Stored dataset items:

———

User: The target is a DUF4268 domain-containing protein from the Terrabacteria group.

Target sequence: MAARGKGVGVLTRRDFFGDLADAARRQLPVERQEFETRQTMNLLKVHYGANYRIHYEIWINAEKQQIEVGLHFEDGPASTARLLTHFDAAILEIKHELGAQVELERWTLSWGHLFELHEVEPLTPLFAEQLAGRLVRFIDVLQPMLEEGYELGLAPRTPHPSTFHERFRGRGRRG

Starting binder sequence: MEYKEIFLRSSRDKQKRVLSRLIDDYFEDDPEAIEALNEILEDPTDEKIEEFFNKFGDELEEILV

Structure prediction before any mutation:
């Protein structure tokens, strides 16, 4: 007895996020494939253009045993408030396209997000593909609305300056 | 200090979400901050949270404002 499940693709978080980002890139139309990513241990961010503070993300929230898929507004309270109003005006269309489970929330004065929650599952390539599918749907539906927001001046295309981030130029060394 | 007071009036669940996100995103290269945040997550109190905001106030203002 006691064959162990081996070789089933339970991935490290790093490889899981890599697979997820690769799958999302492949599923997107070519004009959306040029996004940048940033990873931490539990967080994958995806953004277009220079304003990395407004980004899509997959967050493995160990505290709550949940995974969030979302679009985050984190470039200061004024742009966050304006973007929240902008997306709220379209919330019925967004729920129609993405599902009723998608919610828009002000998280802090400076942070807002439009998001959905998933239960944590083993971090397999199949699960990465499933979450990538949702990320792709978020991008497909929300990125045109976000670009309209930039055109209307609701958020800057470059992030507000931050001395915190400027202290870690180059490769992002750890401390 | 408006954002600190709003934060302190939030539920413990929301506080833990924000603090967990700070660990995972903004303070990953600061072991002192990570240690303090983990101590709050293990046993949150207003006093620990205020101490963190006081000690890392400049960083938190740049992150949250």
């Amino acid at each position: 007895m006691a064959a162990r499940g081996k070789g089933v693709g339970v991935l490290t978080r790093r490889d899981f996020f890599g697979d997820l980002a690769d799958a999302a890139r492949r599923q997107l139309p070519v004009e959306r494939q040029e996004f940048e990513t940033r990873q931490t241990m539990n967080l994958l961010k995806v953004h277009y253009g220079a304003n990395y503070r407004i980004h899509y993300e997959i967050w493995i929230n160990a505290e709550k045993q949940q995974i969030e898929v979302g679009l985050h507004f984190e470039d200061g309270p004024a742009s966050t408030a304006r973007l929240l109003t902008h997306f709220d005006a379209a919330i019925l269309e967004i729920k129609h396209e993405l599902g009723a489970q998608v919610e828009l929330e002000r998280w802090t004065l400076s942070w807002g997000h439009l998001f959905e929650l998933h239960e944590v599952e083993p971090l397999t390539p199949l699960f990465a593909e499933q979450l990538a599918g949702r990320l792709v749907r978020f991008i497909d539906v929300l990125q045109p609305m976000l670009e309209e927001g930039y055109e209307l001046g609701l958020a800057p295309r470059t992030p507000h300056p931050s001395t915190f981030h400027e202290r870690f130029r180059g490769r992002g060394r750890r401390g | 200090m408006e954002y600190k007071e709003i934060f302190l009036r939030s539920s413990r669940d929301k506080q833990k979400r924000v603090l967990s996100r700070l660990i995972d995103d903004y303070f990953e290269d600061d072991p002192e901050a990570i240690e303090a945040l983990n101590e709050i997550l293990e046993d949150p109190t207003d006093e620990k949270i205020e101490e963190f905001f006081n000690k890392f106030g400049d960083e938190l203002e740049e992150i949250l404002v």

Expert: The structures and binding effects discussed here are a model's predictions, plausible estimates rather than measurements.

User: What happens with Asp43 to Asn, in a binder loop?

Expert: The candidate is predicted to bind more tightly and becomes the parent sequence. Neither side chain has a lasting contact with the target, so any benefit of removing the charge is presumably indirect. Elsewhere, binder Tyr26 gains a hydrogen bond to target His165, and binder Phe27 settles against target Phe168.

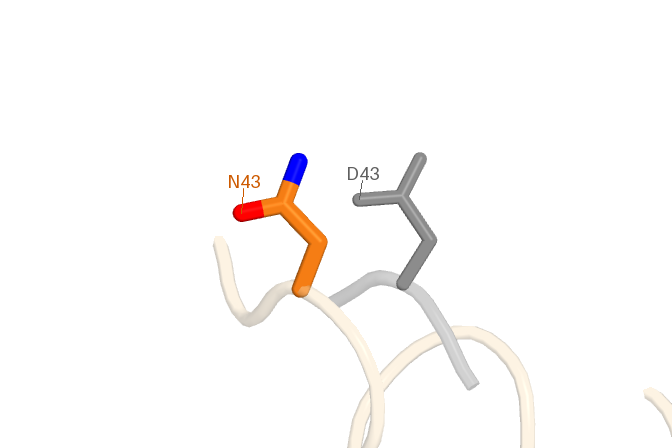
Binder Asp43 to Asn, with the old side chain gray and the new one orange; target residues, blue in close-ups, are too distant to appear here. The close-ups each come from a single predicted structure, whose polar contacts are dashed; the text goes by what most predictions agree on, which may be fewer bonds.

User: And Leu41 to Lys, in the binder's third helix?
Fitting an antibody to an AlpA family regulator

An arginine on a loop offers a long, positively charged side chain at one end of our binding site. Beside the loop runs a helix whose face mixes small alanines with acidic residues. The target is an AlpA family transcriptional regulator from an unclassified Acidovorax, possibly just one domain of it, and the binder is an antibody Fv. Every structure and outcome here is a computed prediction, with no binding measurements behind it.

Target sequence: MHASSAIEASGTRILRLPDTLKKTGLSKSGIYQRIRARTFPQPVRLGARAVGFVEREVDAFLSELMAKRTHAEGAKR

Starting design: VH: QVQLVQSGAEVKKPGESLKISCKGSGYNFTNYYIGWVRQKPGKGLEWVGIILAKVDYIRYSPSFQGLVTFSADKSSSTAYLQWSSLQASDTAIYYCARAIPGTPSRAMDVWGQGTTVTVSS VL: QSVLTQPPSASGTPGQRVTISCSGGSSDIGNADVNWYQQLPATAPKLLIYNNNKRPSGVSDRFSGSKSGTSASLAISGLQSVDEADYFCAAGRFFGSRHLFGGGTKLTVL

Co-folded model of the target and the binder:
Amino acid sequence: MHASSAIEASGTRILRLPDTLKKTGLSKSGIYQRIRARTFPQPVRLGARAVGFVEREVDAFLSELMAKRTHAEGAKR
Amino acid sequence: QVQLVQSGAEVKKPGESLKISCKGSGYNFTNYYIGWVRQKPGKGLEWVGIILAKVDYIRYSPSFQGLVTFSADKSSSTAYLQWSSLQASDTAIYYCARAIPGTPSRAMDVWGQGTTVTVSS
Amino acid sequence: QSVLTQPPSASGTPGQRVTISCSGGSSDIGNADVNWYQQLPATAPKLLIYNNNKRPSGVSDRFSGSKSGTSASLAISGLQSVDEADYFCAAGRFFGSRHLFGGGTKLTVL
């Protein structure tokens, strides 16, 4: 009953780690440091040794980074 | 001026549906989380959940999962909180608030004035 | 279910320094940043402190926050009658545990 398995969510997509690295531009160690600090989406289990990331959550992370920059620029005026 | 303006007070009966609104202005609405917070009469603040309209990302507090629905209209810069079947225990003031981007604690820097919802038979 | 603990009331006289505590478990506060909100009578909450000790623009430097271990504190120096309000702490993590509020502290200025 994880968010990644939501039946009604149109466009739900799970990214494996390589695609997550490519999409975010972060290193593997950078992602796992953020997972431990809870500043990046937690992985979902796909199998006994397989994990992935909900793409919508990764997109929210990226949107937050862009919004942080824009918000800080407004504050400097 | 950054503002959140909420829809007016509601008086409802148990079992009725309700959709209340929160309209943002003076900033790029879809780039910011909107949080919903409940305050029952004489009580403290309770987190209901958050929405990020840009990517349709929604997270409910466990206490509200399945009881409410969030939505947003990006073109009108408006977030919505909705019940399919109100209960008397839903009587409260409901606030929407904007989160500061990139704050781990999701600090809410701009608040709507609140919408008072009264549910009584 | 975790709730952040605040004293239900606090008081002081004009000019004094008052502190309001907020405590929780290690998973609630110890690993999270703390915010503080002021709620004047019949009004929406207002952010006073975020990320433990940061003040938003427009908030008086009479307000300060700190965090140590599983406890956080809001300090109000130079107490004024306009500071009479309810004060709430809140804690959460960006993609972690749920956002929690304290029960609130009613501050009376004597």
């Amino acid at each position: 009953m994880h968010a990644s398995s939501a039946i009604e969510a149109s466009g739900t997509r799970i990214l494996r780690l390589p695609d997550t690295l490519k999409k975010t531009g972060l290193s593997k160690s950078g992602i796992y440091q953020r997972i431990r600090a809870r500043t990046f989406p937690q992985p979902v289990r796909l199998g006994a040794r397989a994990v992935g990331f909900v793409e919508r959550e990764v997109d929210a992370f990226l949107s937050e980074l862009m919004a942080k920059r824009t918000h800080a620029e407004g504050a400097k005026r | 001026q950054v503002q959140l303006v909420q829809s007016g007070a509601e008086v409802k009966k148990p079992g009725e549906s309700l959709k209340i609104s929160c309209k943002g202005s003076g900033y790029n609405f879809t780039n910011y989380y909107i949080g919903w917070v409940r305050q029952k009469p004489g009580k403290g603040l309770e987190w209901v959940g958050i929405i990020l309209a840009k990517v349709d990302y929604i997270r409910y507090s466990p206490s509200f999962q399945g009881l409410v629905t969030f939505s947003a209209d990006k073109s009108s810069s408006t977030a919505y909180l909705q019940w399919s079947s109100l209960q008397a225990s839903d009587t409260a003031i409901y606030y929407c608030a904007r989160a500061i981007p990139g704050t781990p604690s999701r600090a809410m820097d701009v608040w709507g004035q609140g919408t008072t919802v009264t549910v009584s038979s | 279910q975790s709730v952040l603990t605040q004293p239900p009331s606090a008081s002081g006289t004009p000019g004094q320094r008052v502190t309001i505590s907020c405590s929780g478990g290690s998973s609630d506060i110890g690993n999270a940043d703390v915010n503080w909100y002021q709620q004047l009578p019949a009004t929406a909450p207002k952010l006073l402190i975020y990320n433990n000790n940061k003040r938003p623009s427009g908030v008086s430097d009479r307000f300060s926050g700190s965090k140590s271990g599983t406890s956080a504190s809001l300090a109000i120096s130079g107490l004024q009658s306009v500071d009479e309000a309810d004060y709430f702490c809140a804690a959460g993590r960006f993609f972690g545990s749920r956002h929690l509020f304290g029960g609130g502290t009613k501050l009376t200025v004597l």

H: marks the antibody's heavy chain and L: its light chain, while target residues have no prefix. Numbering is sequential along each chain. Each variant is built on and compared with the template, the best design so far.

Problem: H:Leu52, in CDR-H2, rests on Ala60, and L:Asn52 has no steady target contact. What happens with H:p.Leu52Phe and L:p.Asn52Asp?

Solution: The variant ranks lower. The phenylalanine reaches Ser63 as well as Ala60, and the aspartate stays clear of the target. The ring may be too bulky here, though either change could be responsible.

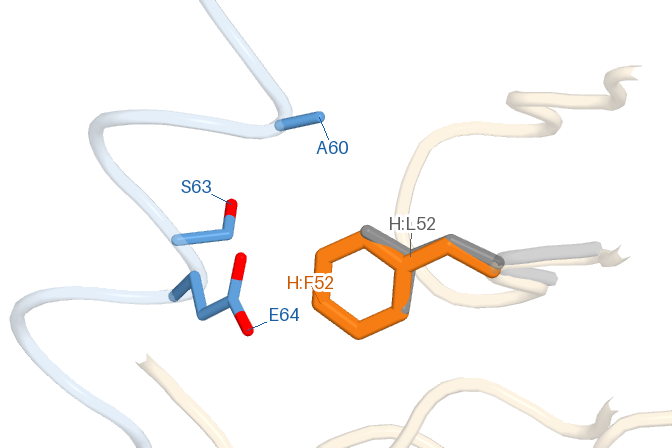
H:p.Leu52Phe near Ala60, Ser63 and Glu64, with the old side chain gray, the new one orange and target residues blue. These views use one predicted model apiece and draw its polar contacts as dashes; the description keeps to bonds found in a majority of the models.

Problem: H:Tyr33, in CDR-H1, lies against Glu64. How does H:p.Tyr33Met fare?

———

Exercise details> Lines with the word "Starting" in them are the answer; report each one from the data.

Response box>
Starting binder sequence: MEYKEIFLRSSRDKQKRVLSRLIDDYFEDDPEAIEALNEILEDPTDEKIEEFFNKFGDELEEILV
Starting design: VH: QVQLVQSGAEVKKPGESLKISCKGSGYNFTNYYIGWVRQKPGKGLEWVGIILAKVDYIRYSPSFQGLVTFSADKSSSTAYLQWSSLQASDTAIYYCARAIPGTPSRAMDVWGQGTTVTVSS VL: QSVLTQPPSASGTPGQRVTISCSGGSSDIGNADVNWYQQLPATAPKLLIYNNNKRPSGVSDRFSGSKSGTSASLAISGLQSVDEADYFCAAGRFFGSRHLFGGGTKLTVL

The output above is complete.